WHAT YOU ARE ASKED TO DO -
Without the images, write out the whole listing exactly.

★ ★ ★ ★ ★

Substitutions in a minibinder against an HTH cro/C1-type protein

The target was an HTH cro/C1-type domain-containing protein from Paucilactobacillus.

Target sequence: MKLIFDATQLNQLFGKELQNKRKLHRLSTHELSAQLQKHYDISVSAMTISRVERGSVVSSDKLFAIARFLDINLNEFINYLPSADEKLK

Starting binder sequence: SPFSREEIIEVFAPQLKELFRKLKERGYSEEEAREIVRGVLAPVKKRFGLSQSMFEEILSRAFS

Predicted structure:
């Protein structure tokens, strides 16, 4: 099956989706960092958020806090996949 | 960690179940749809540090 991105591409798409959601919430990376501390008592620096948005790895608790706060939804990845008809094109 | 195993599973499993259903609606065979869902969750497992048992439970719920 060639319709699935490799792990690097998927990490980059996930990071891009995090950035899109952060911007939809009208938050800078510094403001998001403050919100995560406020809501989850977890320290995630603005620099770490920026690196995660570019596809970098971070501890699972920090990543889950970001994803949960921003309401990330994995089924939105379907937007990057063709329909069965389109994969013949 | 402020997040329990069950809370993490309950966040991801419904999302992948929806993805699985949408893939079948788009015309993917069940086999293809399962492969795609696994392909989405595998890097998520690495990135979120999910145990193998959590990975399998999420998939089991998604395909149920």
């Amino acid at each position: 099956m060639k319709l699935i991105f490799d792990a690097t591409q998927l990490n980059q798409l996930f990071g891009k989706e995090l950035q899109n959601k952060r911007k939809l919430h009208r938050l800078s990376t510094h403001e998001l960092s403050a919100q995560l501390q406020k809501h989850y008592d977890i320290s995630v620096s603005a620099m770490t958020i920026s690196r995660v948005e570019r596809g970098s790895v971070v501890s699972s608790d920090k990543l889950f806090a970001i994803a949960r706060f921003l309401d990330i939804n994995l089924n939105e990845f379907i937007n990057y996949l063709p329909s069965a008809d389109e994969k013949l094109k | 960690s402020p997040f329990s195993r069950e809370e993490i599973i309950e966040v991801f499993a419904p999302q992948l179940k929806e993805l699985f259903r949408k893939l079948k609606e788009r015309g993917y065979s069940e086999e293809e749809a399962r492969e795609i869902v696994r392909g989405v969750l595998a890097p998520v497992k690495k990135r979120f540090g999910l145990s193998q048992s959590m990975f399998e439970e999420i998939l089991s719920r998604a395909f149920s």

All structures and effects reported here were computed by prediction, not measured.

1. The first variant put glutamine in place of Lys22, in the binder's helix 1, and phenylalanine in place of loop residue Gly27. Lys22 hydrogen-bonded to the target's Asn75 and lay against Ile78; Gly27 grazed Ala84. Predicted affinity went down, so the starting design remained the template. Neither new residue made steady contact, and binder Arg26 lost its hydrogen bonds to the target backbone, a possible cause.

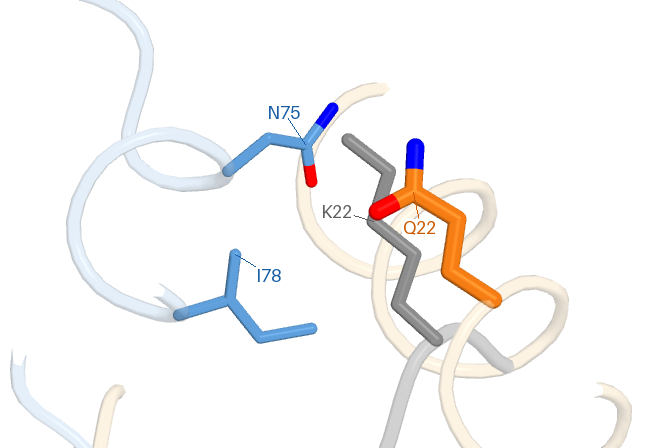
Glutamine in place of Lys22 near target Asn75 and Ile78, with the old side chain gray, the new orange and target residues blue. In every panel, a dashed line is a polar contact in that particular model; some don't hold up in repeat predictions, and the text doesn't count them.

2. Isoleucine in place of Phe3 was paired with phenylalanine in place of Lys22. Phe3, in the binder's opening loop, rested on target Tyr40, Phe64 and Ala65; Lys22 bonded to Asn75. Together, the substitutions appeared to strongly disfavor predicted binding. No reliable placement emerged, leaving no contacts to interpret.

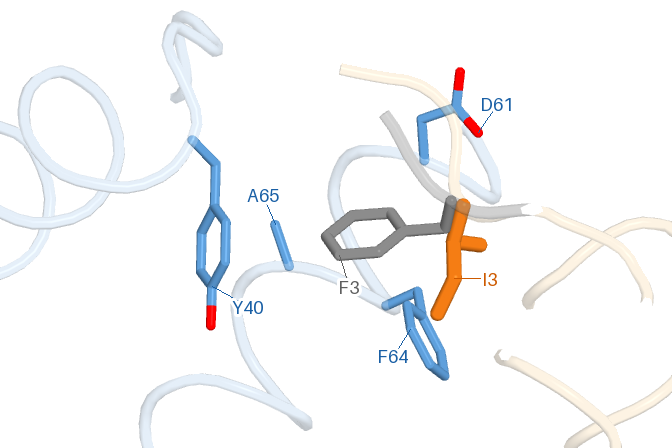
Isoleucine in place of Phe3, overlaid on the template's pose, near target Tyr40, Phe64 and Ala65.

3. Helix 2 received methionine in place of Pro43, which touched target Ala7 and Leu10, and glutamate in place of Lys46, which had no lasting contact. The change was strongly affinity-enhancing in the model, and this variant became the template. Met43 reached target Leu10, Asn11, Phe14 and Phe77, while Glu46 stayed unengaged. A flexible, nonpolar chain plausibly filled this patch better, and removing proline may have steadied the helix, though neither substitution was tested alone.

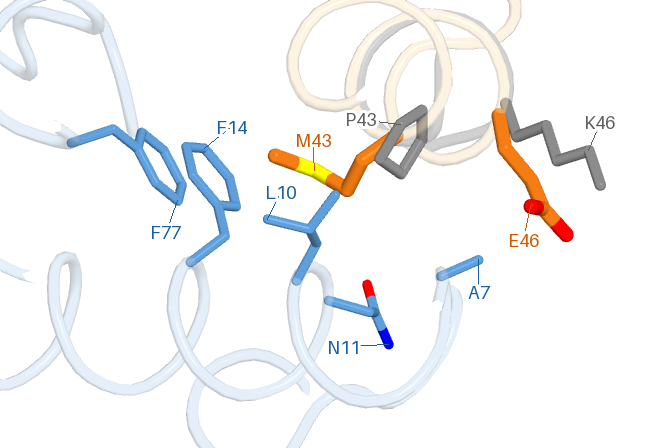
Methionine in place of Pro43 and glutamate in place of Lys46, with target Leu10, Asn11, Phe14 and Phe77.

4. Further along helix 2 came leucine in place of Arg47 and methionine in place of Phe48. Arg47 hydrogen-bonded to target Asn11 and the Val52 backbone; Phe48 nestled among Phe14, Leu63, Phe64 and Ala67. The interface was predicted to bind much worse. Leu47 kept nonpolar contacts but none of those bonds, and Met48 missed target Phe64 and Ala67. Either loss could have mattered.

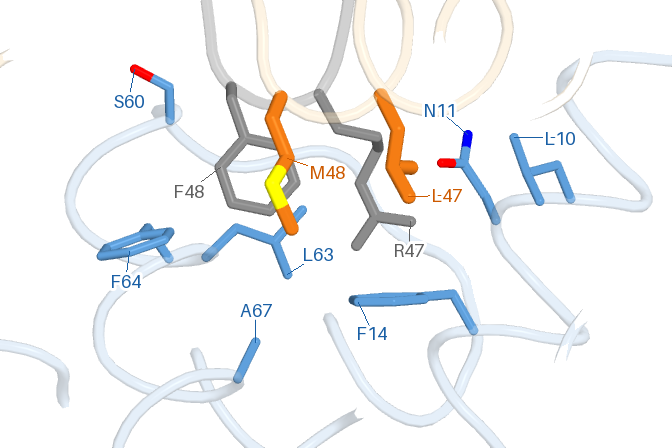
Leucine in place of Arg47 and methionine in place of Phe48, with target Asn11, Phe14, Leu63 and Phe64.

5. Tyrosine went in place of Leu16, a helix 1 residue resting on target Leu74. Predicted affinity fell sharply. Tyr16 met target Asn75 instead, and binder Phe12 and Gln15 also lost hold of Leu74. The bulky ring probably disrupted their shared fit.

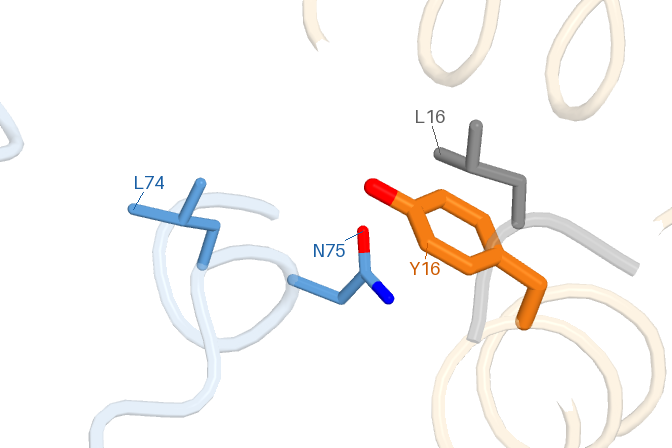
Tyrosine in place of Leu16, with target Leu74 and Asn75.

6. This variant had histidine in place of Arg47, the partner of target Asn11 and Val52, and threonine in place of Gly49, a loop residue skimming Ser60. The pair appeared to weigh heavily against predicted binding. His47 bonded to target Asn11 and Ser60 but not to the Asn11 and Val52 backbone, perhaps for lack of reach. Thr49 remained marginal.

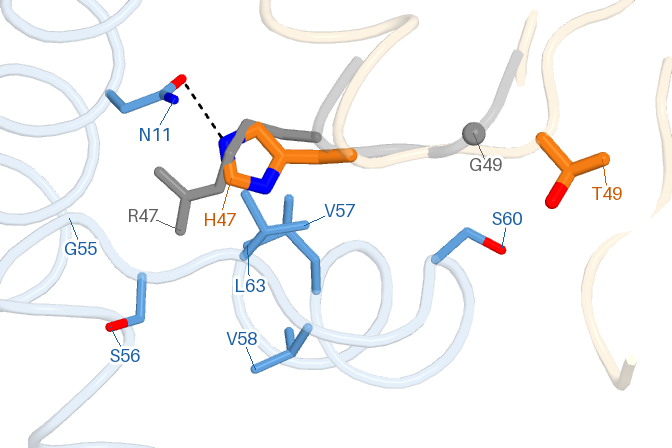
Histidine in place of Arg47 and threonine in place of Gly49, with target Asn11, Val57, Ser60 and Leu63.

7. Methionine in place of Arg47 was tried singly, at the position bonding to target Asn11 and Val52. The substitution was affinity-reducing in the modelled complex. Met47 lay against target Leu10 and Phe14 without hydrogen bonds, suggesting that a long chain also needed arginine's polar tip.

★ ★ ★ ★ ★

RESULT -
Substitutions in a minibinder against an HTH cro/C1-type protein

The target was an HTH cro/C1-type domain-containing protein from Paucilactobacillus.

Target sequence: MKLIFDATQLNQLFGKELQNKRKLHRLSTHELSAQLQKHYDISVSAMTISRVERGSVVSSDKLFAIARFLDINLNEFINYLPSADEKLK

Starting binder sequence: SPFSREEIIEVFAPQLKELFRKLKERGYSEEEAREIVRGVLAPVKKRFGLSQSMFEEILSRAFS

Predicted structure:
């Protein structure tokens, strides 16, 4: 099956989706960092958020806090996949 | 960690179940749809540090 991105591409798409959601919430990376501390008592620096948005790895608790706060939804990845008809094109 | 195993599973499993259903609606065979869902969750497992048992439970719920 060639319709699935490799792990690097998927990490980059996930990071891009995090950035899109952060911007939809009208938050800078510094403001998001403050919100995560406020809501989850977890320290995630603005620099770490920026690196995660570019596809970098971070501890699972920090990543889950970001994803949960921003309401990330994995089924939105379907937007990057063709329909069965389109994969013949 | 402020997040329990069950809370993490309950966040991801419904999302992948929806993805699985949408893939079948788009015309993917069940086999293809399962492969795609696994392909989405595998890097998520690495990135979120999910145990193998959590990975399998999420998939089991998604395909149920």
């Amino acid at each position: 099956m060639k319709l699935i991105f490799d792990a690097t591409q998927l990490n980059q798409l996930f990071g891009k989706e995090l950035q899109n959601k952060r911007k939809l919430h009208r938050l800078s990376t510094h403001e998001l960092s403050a919100q995560l501390q406020k809501h989850y008592d977890i320290s995630v620096s603005a620099m770490t958020i920026s690196r995660v948005e570019r596809g970098s790895v971070v501890s699972s608790d920090k990543l889950f806090a970001i994803a949960r706060f921003l309401d990330i939804n994995l089924n939105e990845f379907i937007n990057y996949l063709p329909s069965a008809d389109e994969k013949l094109k | 960690s402020p997040f329990s195993r069950e809370e993490i599973i309950e966040v991801f499993a419904p999302q992948l179940k929806e993805l699985f259903r949408k893939l079948k609606e788009r015309g993917y065979s069940e086999e293809e749809a399962r492969e795609i869902v696994r392909g989405v969750l595998a890097p998520v497992k690495k990135r979120f540090g999910l145990s193998q048992s959590m990975f399998e439970e999420i998939l089991s719920r998604a395909f149920s």

All structures and effects reported here were computed by prediction, not measured.

1. The first variant put glutamine in place of Lys22, in the binder's helix 1, and phenylalanine in place of loop residue Gly27. Lys22 hydrogen-bonded to the target's Asn75 and lay against Ile78; Gly27 grazed Ala84. Predicted affinity went down, so the starting design remained the template. Neither new residue made steady contact, and binder Arg26 lost its hydrogen bonds to the target backbone, a possible cause.

Glutamine in place of Lys22 near target Asn75 and Ile78, with the old side chain gray, the new orange and target residues blue. In every panel, a dashed line is a polar contact in that particular model; some don't hold up in repeat predictions, and the text doesn't count them.

2. Isoleucine in place of Phe3 was paired with phenylalanine in place of Lys22. Phe3, in the binder's opening loop, rested on target Tyr40, Phe64 and Ala65; Lys22 bonded to Asn75. Together, the substitutions appeared to strongly disfavor predicted binding. No reliable placement emerged, leaving no contacts to interpret.

Isoleucine in place of Phe3, overlaid on the template's pose, near target Tyr40, Phe64 and Ala65.

3. Helix 2 received methionine in place of Pro43, which touched target Ala7 and Leu10, and glutamate in place of Lys46, which had no lasting contact. The change was strongly affinity-enhancing in the model, and this variant became the template. Met43 reached target Leu10, Asn11, Phe14 and Phe77, while Glu46 stayed unengaged. A flexible, nonpolar chain plausibly filled this patch better, and removing proline may have steadied the helix, though neither substitution was tested alone.

Methionine in place of Pro43 and glutamate in place of Lys46, with target Leu10, Asn11, Phe14 and Phe77.

4. Further along helix 2 came leucine in place of Arg47 and methionine in place of Phe48. Arg47 hydrogen-bonded to target Asn11 and the Val52 backbone; Phe48 nestled among Phe14, Leu63, Phe64 and Ala67. The interface was predicted to bind much worse. Leu47 kept nonpolar contacts but none of those bonds, and Met48 missed target Phe64 and Ala67. Either loss could have mattered.

Leucine in place of Arg47 and methionine in place of Phe48, with target Asn11, Phe14, Leu63 and Phe64.

5. Tyrosine went in place of Leu16, a helix 1 residue resting on target Leu74. Predicted affinity fell sharply. Tyr16 met target Asn75 instead, and binder Phe12 and Gln15 also lost hold of Leu74. The bulky ring probably disrupted their shared fit.

Tyrosine in place of Leu16, with target Leu74 and Asn75.

6. This variant had histidine in place of Arg47, the partner of target Asn11 and Val52, and threonine in place of Gly49, a loop residue skimming Ser60. The pair appeared to weigh heavily against predicted binding. His47 bonded to target Asn11 and Ser60 but not to the Asn11 and Val52 backbone, perhaps for lack of reach. Thr49 remained marginal.

Histidine in place of Arg47 and threonine in place of Gly49, with target Asn11, Val57, Ser60 and Leu63.

7. Methionine in place of Arg47 was tried singly, at the position bonding to target Asn11 and Val52. The substitution was affinity-reducing in the modelled complex. Met47 lay against target Leu10 and Phe14 without hydrogen bonds, suggesting that a long chain also needed arginine's polar tip.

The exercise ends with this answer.